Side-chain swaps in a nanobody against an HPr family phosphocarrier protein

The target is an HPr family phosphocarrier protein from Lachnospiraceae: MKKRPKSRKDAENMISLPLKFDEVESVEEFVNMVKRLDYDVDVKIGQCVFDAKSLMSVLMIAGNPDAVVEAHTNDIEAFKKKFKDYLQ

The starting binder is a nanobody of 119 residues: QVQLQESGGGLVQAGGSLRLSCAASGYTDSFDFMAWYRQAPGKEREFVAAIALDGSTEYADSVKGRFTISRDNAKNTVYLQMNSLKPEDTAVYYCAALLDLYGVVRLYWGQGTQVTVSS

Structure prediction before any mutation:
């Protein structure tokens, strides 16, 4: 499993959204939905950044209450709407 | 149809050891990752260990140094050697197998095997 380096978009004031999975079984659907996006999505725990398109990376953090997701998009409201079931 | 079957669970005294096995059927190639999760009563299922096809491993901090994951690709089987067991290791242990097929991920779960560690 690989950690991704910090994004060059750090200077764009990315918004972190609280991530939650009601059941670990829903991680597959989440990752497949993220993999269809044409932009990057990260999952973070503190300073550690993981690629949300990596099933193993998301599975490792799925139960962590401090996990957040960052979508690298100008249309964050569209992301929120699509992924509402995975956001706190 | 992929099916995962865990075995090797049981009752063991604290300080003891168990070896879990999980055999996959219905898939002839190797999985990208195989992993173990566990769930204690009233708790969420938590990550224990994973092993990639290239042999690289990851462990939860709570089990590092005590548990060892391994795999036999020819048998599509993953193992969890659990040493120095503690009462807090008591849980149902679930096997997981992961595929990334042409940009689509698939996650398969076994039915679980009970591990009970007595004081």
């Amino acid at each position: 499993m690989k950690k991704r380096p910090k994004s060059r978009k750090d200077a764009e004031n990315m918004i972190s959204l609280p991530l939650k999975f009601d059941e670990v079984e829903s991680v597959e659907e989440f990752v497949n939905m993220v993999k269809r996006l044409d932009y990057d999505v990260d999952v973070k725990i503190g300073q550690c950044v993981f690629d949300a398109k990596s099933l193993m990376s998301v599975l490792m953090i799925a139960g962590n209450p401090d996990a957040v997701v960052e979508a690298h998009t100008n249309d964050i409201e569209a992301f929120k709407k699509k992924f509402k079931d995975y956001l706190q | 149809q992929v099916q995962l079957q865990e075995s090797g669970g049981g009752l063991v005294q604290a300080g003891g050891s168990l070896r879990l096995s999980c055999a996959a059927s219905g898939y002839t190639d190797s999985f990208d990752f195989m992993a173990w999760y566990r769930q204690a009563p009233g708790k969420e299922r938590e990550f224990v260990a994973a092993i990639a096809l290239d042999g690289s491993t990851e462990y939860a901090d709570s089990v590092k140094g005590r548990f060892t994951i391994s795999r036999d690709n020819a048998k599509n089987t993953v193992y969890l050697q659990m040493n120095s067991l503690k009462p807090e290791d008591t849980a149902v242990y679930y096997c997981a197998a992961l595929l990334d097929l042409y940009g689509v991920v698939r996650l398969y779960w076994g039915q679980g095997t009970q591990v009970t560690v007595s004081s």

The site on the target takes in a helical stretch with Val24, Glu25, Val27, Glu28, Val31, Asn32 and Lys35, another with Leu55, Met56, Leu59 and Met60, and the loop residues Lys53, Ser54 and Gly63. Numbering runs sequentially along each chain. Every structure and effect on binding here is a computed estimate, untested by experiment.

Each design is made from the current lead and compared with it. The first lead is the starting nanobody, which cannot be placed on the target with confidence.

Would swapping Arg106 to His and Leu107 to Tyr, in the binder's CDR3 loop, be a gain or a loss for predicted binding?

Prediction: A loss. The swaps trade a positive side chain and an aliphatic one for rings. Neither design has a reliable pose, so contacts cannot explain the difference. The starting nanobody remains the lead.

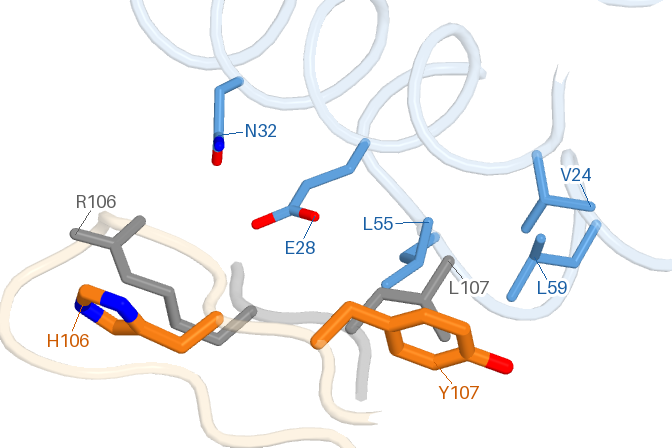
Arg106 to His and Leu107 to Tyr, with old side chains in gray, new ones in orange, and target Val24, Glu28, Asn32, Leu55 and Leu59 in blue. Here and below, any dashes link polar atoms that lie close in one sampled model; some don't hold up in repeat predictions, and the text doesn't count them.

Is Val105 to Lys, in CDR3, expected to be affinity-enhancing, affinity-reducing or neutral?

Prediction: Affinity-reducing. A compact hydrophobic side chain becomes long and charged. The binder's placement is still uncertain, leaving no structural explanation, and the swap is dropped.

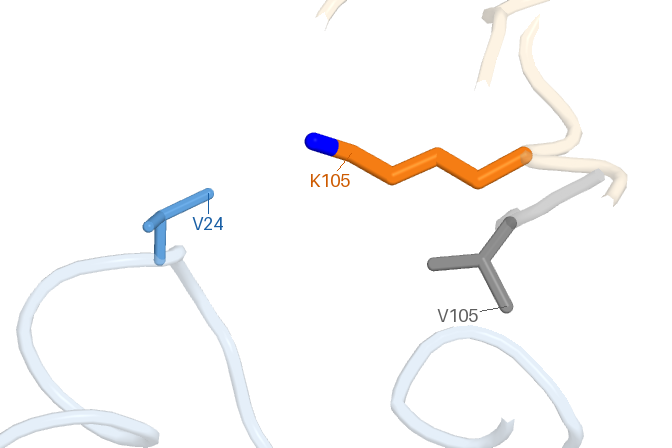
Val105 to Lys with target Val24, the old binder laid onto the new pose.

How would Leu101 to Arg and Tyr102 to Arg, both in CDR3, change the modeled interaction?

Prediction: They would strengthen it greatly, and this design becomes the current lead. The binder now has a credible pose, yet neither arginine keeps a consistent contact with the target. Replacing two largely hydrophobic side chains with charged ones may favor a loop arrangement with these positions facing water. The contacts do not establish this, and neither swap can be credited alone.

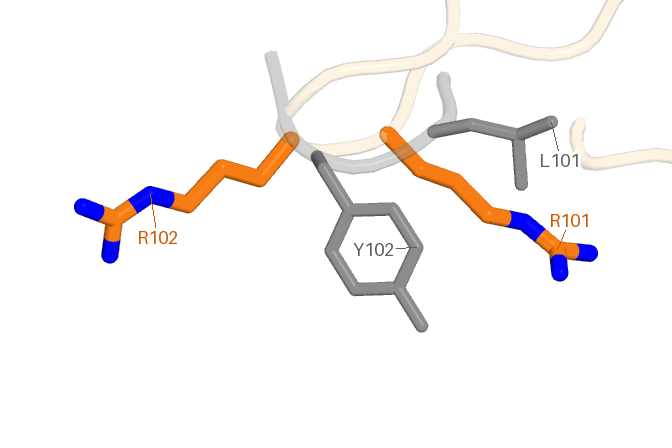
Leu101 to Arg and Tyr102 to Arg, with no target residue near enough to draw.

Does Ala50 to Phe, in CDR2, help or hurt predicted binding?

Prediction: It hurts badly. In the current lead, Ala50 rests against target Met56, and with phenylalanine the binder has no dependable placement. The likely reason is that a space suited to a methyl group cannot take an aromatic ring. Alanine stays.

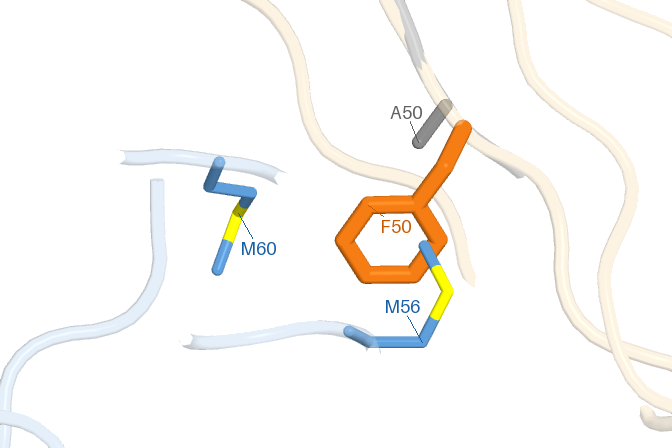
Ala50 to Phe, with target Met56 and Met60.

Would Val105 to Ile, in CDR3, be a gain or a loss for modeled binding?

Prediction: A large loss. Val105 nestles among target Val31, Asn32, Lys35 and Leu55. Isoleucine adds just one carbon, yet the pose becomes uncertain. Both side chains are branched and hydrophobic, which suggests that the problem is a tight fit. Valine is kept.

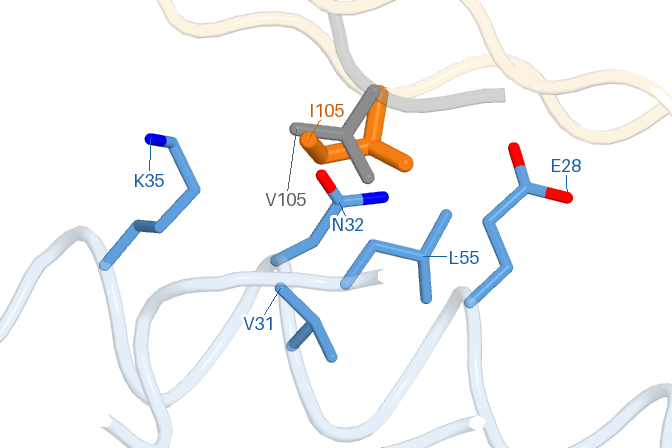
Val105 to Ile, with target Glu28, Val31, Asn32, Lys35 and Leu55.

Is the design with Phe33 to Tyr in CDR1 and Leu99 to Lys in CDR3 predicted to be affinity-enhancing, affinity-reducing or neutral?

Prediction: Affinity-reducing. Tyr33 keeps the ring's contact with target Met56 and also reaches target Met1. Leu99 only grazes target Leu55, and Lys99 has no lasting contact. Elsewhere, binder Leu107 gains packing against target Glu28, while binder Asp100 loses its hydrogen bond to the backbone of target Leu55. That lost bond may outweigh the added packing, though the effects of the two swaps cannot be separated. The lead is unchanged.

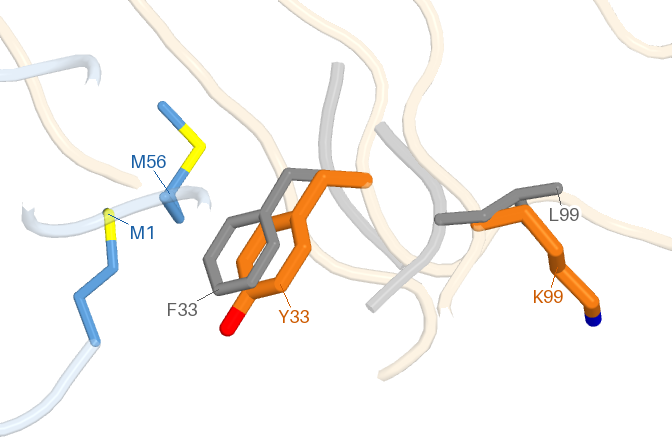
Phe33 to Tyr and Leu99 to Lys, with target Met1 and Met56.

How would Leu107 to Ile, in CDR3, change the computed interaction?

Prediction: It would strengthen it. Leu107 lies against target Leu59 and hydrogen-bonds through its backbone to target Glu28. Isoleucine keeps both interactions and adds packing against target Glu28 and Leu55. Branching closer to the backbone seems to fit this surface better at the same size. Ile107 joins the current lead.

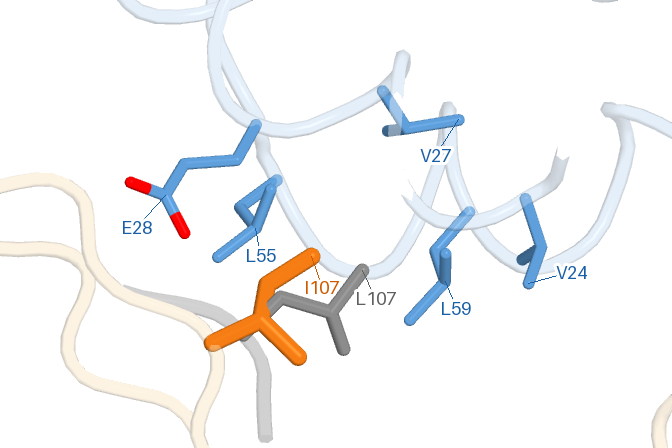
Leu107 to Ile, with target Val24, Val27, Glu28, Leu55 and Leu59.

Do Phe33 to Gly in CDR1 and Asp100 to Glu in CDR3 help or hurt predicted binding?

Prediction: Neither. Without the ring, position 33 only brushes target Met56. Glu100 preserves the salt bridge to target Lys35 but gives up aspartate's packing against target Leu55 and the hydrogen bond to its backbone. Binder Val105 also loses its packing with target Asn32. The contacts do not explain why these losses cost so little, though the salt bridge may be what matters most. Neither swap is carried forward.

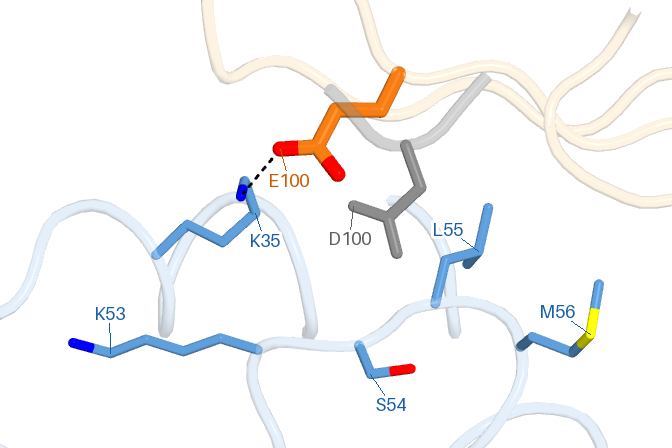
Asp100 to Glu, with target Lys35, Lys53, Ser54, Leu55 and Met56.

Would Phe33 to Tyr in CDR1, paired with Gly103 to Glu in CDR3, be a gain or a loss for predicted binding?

━━━━━━━━━━━━━━━━━━━━

HOW TO COMPLETE THIS TASK: Exactly as they stand, set down all of the entries above, minus every picture.

THE COMPLETED TASK:
Side-chain swaps in a nanobody against an HPr family phosphocarrier protein

The target is an HPr family phosphocarrier protein from Lachnospiraceae: MKKRPKSRKDAENMISLPLKFDEVESVEEFVNMVKRLDYDVDVKIGQCVFDAKSLMSVLMIAGNPDAVVEAHTNDIEAFKKKFKDYLQ

The starting binder is a nanobody of 119 residues: QVQLQESGGGLVQAGGSLRLSCAASGYTDSFDFMAWYRQAPGKEREFVAAIALDGSTEYADSVKGRFTISRDNAKNTVYLQMNSLKPEDTAVYYCAALLDLYGVVRLYWGQGTQVTVSS

Structure prediction before any mutation:
């Protein structure tokens, strides 16, 4: 499993959204939905950044209450709407 | 149809050891990752260990140094050697197998095997 380096978009004031999975079984659907996006999505725990398109990376953090997701998009409201079931 | 079957669970005294096995059927190639999760009563299922096809491993901090994951690709089987067991290791242990097929991920779960560690 690989950690991704910090994004060059750090200077764009990315918004972190609280991530939650009601059941670990829903991680597959989440990752497949993220993999269809044409932009990057990260999952973070503190300073550690993981690629949300990596099933193993998301599975490792799925139960962590401090996990957040960052979508690298100008249309964050569209992301929120699509992924509402995975956001706190 | 992929099916995962865990075995090797049981009752063991604290300080003891168990070896879990999980055999996959219905898939002839190797999985990208195989992993173990566990769930204690009233708790969420938590990550224990994973092993990639290239042999690289990851462990939860709570089990590092005590548990060892391994795999036999020819048998599509993953193992969890659990040493120095503690009462807090008591849980149902679930096997997981992961595929990334042409940009689509698939996650398969076994039915679980009970591990009970007595004081």
């Amino acid at each position: 499993m690989k950690k991704r380096p910090k994004s060059r978009k750090d200077a764009e004031n990315m918004i972190s959204l609280p991530l939650k999975f009601d059941e670990v079984e829903s991680v597959e659907e989440f990752v497949n939905m993220v993999k269809r996006l044409d932009y990057d999505v990260d999952v973070k725990i503190g300073q550690c950044v993981f690629d949300a398109k990596s099933l193993m990376s998301v599975l490792m953090i799925a139960g962590n209450p401090d996990a957040v997701v960052e979508a690298h998009t100008n249309d964050i409201e569209a992301f929120k709407k699509k992924f509402k079931d995975y956001l706190q | 149809q992929v099916q995962l079957q865990e075995s090797g669970g049981g009752l063991v005294q604290a300080g003891g050891s168990l070896r879990l096995s999980c055999a996959a059927s219905g898939y002839t190639d190797s999985f990208d990752f195989m992993a173990w999760y566990r769930q204690a009563p009233g708790k969420e299922r938590e990550f224990v260990a994973a092993i990639a096809l290239d042999g690289s491993t990851e462990y939860a901090d709570s089990v590092k140094g005590r548990f060892t994951i391994s795999r036999d690709n020819a048998k599509n089987t993953v193992y969890l050697q659990m040493n120095s067991l503690k009462p807090e290791d008591t849980a149902v242990y679930y096997c997981a197998a992961l595929l990334d097929l042409y940009g689509v991920v698939r996650l398969y779960w076994g039915q679980g095997t009970q591990v009970t560690v007595s004081s």

The site on the target takes in a helical stretch with Val24, Glu25, Val27, Glu28, Val31, Asn32 and Lys35, another with Leu55, Met56, Leu59 and Met60, and the loop residues Lys53, Ser54 and Gly63. Numbering runs sequentially along each chain. Every structure and effect on binding here is a computed estimate, untested by experiment.

Each design is made from the current lead and compared with it. The first lead is the starting nanobody, which cannot be placed on the target with confidence.

Would swapping Arg106 to His and Leu107 to Tyr, in the binder's CDR3 loop, be a gain or a loss for predicted binding?

Prediction: A loss. The swaps trade a positive side chain and an aliphatic one for rings. Neither design has a reliable pose, so contacts cannot explain the difference. The starting nanobody remains the lead.

Arg106 to His and Leu107 to Tyr, with old side chains in gray, new ones in orange, and target Val24, Glu28, Asn32, Leu55 and Leu59 in blue. Here and below, any dashes link polar atoms that lie close in one sampled model; some don't hold up in repeat predictions, and the text doesn't count them.

Is Val105 to Lys, in CDR3, expected to be affinity-enhancing, affinity-reducing or neutral?

Prediction: Affinity-reducing. A compact hydrophobic side chain becomes long and charged. The binder's placement is still uncertain, leaving no structural explanation, and the swap is dropped.

Val105 to Lys with target Val24, the old binder laid onto the new pose.

How would Leu101 to Arg and Tyr102 to Arg, both in CDR3, change the modeled interaction?

Prediction: They would strengthen it greatly, and this design becomes the current lead. The binder now has a credible pose, yet neither arginine keeps a consistent contact with the target. Replacing two largely hydrophobic side chains with charged ones may favor a loop arrangement with these positions facing water. The contacts do not establish this, and neither swap can be credited alone.

Leu101 to Arg and Tyr102 to Arg, with no target residue near enough to draw.

Does Ala50 to Phe, in CDR2, help or hurt predicted binding?

Prediction: It hurts badly. In the current lead, Ala50 rests against target Met56, and with phenylalanine the binder has no dependable placement. The likely reason is that a space suited to a methyl group cannot take an aromatic ring. Alanine stays.

Ala50 to Phe, with target Met56 and Met60.

Would Val105 to Ile, in CDR3, be a gain or a loss for modeled binding?

Prediction: A large loss. Val105 nestles among target Val31, Asn32, Lys35 and Leu55. Isoleucine adds just one carbon, yet the pose becomes uncertain. Both side chains are branched and hydrophobic, which suggests that the problem is a tight fit. Valine is kept.

Val105 to Ile, with target Glu28, Val31, Asn32, Lys35 and Leu55.

Is the design with Phe33 to Tyr in CDR1 and Leu99 to Lys in CDR3 predicted to be affinity-enhancing, affinity-reducing or neutral?

Prediction: Affinity-reducing. Tyr33 keeps the ring's contact with target Met56 and also reaches target Met1. Leu99 only grazes target Leu55, and Lys99 has no lasting contact. Elsewhere, binder Leu107 gains packing against target Glu28, while binder Asp100 loses its hydrogen bond to the backbone of target Leu55. That lost bond may outweigh the added packing, though the effects of the two swaps cannot be separated. The lead is unchanged.

Phe33 to Tyr and Leu99 to Lys, with target Met1 and Met56.

How would Leu107 to Ile, in CDR3, change the computed interaction?

Prediction: It would strengthen it. Leu107 lies against target Leu59 and hydrogen-bonds through its backbone to target Glu28. Isoleucine keeps both interactions and adds packing against target Glu28 and Leu55. Branching closer to the backbone seems to fit this surface better at the same size. Ile107 joins the current lead.

Leu107 to Ile, with target Val24, Val27, Glu28, Leu55 and Leu59.

Do Phe33 to Gly in CDR1 and Asp100 to Glu in CDR3 help or hurt predicted binding?

Prediction: Neither. Without the ring, position 33 only brushes target Met56. Glu100 preserves the salt bridge to target Lys35 but gives up aspartate's packing against target Leu55 and the hydrogen bond to its backbone. Binder Val105 also loses its packing with target Asn32. The contacts do not explain why these losses cost so little, though the salt bridge may be what matters most. Neither swap is carried forward.

Asp100 to Glu, with target Lys35, Lys53, Ser54, Leu55 and Met56.

Would Phe33 to Tyr in CDR1, paired with Gly103 to Glu in CDR3, be a gain or a loss for predicted binding?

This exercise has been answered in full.